18 Prozent der Befragten hätten bereits innerlich gekündigt – der höchste Wert seit 2012. Noch 2021 lag er bei 14 Prozent. Diese Arbeitnehmer:innen würden laut Gallup durch ihr bewusst geschäftsschädigendes Verhalten (active disengagement) der deutschen Wirtschaft einen jährlichen Schaden von 118,1 bis 151,1 Milliarden Euro zufügen. Eine große Mehrheit von 69 Prozent mache nur noch Dienst nach Vorschrift.
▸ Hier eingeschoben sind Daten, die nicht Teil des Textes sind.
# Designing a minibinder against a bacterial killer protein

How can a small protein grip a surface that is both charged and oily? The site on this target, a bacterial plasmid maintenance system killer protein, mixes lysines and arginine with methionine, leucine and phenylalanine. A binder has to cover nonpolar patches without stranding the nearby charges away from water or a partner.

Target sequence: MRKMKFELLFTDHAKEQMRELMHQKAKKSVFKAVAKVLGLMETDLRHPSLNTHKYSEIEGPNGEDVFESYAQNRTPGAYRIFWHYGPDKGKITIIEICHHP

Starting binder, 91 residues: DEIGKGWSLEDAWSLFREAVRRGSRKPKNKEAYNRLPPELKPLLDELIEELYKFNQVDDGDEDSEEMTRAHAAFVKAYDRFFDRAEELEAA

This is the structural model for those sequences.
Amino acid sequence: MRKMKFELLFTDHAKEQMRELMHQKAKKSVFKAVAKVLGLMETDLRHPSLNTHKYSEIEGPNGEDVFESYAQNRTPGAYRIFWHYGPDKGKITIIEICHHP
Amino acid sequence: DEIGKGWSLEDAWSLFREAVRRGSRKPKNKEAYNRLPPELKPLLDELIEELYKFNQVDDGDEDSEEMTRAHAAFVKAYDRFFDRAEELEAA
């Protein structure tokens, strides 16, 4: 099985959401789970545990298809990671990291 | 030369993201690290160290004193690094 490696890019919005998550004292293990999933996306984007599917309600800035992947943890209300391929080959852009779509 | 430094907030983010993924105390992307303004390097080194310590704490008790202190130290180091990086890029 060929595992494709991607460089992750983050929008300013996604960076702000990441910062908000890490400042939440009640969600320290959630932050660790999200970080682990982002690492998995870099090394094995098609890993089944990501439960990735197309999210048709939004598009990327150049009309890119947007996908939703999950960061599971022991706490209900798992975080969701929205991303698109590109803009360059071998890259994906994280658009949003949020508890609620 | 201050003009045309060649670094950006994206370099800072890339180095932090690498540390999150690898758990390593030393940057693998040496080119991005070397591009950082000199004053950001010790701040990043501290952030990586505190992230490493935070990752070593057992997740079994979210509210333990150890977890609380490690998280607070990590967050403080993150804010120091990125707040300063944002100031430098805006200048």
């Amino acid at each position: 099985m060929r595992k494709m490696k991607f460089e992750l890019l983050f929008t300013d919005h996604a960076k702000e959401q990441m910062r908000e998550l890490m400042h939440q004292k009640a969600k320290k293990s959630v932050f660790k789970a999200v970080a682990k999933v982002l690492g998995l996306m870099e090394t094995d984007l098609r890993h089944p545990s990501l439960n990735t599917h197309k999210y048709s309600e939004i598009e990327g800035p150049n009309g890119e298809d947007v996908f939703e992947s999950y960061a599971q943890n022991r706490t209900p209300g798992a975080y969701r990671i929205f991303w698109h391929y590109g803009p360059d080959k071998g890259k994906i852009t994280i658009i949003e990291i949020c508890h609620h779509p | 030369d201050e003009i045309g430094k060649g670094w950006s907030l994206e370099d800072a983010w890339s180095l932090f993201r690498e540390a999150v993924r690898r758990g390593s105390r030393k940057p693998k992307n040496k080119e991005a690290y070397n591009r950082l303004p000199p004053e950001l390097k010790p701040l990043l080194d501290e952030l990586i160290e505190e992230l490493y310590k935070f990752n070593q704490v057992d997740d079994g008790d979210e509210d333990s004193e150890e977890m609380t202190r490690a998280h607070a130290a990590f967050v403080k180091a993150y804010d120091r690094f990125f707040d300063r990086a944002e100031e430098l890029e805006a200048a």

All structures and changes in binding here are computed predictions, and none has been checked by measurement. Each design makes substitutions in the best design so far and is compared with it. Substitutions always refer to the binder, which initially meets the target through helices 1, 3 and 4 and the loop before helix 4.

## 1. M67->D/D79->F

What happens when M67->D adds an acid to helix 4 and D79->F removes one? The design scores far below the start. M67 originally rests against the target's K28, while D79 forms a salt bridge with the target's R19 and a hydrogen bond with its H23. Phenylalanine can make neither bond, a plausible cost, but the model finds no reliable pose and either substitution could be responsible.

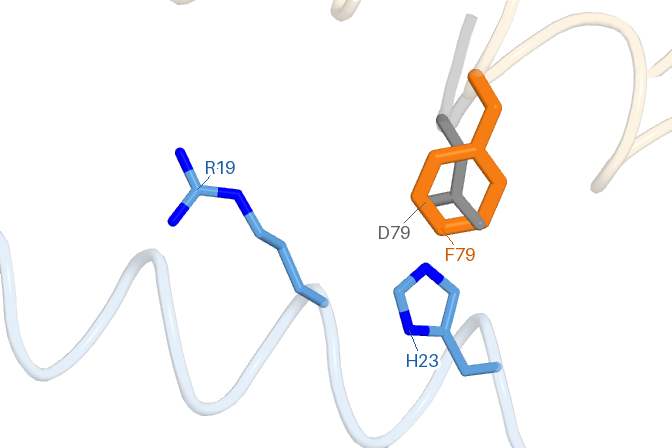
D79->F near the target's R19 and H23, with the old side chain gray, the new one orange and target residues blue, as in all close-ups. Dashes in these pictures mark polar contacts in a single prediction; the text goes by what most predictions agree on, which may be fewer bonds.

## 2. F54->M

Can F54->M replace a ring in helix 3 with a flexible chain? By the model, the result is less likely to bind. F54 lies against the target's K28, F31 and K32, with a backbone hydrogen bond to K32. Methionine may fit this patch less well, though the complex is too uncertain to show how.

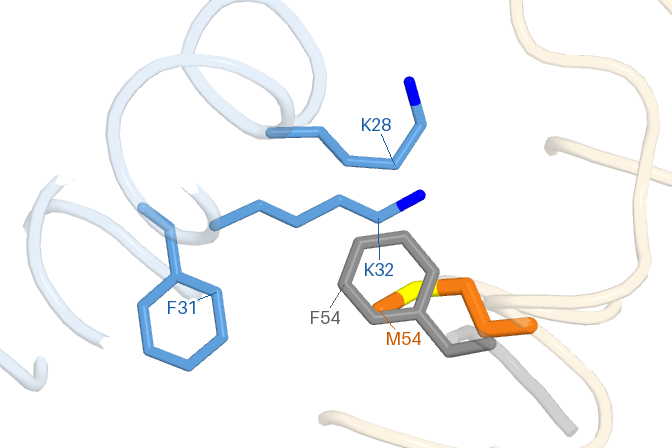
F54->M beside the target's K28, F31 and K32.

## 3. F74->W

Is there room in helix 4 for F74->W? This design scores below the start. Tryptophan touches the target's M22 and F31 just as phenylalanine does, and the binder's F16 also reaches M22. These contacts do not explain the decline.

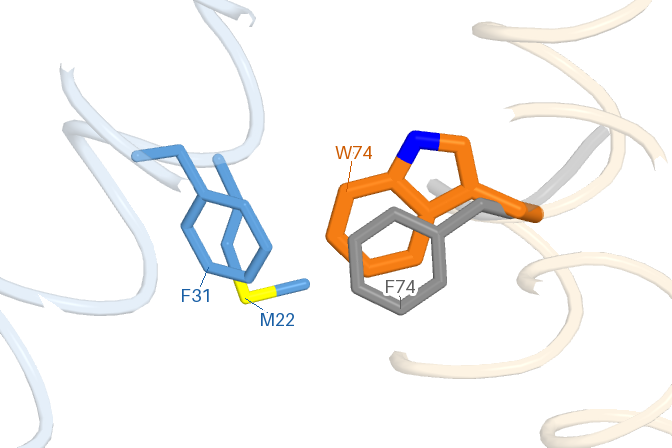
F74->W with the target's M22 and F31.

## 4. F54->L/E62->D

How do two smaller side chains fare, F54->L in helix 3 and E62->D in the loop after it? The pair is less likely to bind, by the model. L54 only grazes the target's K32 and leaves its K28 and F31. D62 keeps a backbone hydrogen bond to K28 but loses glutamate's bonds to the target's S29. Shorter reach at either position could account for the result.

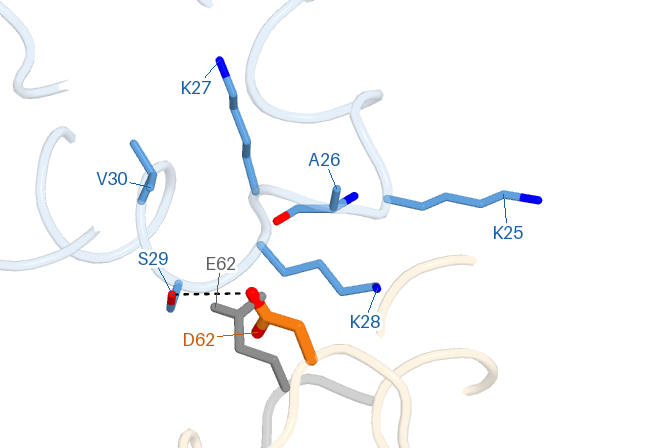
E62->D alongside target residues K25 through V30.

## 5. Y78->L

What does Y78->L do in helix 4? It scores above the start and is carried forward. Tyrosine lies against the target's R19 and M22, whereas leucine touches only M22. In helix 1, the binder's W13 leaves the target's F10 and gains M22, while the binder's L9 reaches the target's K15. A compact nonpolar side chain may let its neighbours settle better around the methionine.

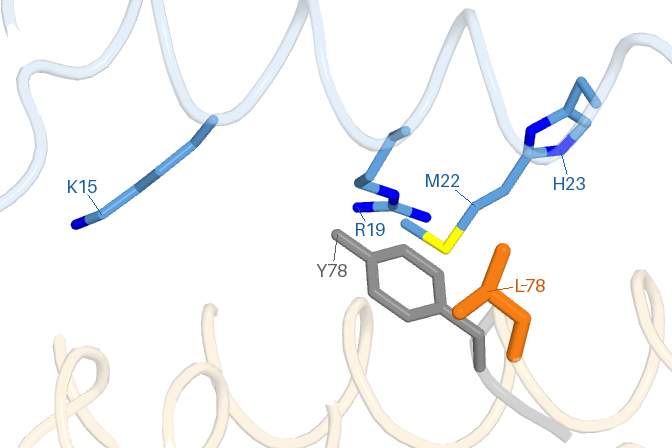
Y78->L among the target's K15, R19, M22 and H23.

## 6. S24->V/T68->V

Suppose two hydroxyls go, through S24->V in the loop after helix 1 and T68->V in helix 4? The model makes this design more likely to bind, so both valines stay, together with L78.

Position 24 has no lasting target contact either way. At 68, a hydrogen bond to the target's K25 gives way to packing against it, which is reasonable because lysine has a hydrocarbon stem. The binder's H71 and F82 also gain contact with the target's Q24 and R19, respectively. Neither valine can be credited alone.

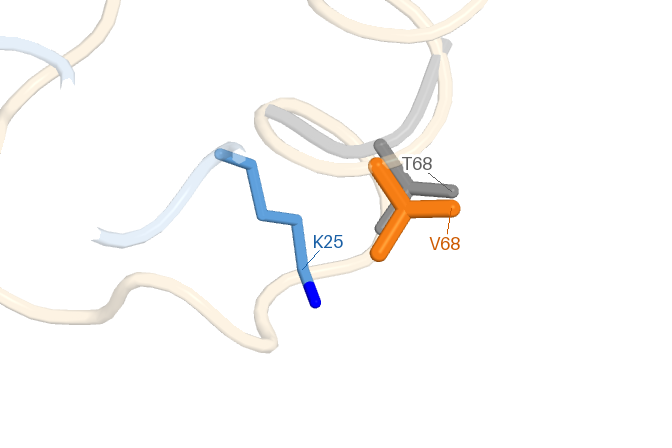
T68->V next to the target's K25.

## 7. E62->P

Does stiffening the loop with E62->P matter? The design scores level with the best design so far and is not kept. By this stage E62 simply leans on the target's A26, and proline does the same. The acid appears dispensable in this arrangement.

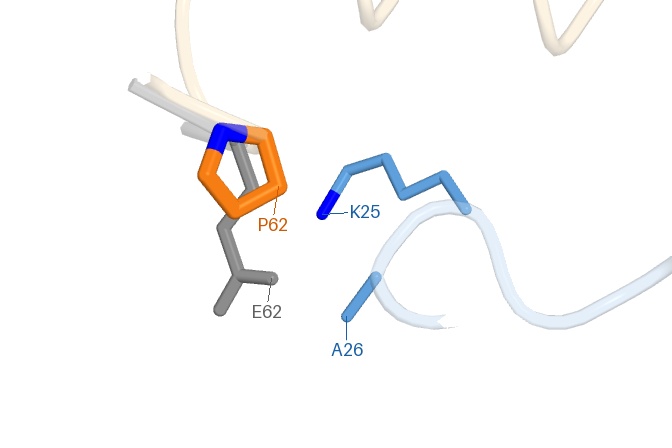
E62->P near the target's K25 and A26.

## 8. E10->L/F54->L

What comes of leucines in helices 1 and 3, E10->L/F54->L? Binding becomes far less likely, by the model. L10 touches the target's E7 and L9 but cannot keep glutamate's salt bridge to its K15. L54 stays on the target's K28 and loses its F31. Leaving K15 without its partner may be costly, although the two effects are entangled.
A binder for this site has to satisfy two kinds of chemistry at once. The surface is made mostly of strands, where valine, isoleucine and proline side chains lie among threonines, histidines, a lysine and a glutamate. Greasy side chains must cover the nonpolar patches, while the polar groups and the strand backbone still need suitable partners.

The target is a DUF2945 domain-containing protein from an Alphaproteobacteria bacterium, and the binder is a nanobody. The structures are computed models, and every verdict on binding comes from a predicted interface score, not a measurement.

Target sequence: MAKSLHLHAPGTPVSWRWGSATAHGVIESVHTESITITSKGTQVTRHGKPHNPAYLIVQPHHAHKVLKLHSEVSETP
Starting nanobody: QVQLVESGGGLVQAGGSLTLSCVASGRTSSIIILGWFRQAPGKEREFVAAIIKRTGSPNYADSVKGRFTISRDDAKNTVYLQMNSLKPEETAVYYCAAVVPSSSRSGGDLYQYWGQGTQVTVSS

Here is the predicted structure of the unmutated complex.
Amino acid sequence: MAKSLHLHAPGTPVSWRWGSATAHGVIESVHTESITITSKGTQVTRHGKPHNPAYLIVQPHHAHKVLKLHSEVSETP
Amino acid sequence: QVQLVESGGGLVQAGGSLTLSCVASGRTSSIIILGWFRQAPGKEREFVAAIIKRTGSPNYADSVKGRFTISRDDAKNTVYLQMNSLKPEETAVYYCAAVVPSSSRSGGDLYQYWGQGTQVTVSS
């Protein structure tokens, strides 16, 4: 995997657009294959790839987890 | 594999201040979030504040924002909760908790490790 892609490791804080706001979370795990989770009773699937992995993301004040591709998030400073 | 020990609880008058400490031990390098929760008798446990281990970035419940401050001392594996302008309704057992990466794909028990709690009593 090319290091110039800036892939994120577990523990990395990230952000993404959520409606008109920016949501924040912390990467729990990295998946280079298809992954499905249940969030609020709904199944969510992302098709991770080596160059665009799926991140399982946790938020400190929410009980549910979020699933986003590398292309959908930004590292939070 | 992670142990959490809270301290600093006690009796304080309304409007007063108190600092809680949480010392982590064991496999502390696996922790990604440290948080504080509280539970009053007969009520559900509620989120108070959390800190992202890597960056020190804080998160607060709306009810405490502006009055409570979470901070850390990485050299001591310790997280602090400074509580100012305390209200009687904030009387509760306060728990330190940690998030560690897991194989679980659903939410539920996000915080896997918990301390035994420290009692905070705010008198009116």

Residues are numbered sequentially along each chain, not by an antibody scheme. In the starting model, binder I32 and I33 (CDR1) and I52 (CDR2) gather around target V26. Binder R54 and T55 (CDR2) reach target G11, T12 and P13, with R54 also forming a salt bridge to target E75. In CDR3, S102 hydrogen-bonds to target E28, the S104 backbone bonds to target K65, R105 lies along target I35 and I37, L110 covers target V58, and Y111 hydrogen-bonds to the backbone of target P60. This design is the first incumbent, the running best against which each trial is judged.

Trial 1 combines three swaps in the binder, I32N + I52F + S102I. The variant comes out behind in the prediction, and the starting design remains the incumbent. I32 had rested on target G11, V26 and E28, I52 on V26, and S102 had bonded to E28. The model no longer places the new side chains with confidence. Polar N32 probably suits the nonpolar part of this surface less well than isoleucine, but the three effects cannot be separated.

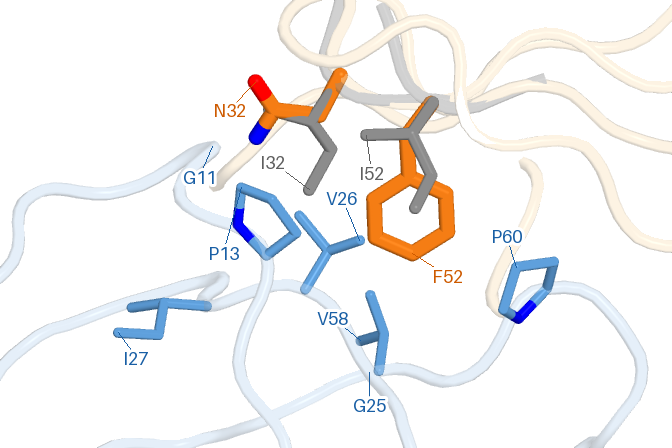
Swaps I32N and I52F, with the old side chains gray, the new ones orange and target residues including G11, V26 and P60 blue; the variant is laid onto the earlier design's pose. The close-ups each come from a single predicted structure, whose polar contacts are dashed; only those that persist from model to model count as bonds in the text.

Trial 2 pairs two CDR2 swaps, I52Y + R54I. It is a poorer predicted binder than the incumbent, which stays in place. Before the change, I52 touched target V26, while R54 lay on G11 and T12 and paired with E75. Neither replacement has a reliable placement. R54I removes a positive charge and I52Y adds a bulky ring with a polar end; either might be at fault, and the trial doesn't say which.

Ein Phänomen, das unter dem Namen Quiet Quitting auch auf TikTok zum Trend wurde.
Führungskräfte spielen für Zufriedenheit und Motivation große Rolle
Auch mit den direkten Vorgesetzten sind viele unzufrieden. Nur 25 Prozent sind mit ihren Chefs „äußerst zufrieden“, 38 Prozent sehen in dieser Hinsicht einen „Verbesserungsbedarf“. Nur 14 Prozent sagen, dass ihre Vorgesetzten sie dazu „inspirieren“, Dinge zu tun, die sie sich zunächst nicht zugetraut hätten. „Die Daten deuten darauf hin, dass es bei Führungskräften erhebliches Potenzial gibt, Beschäftigte so zu führen, dass sie ihren Job besser machen können und motiviert zur Arbeit gehen“, teilte Gallup mit.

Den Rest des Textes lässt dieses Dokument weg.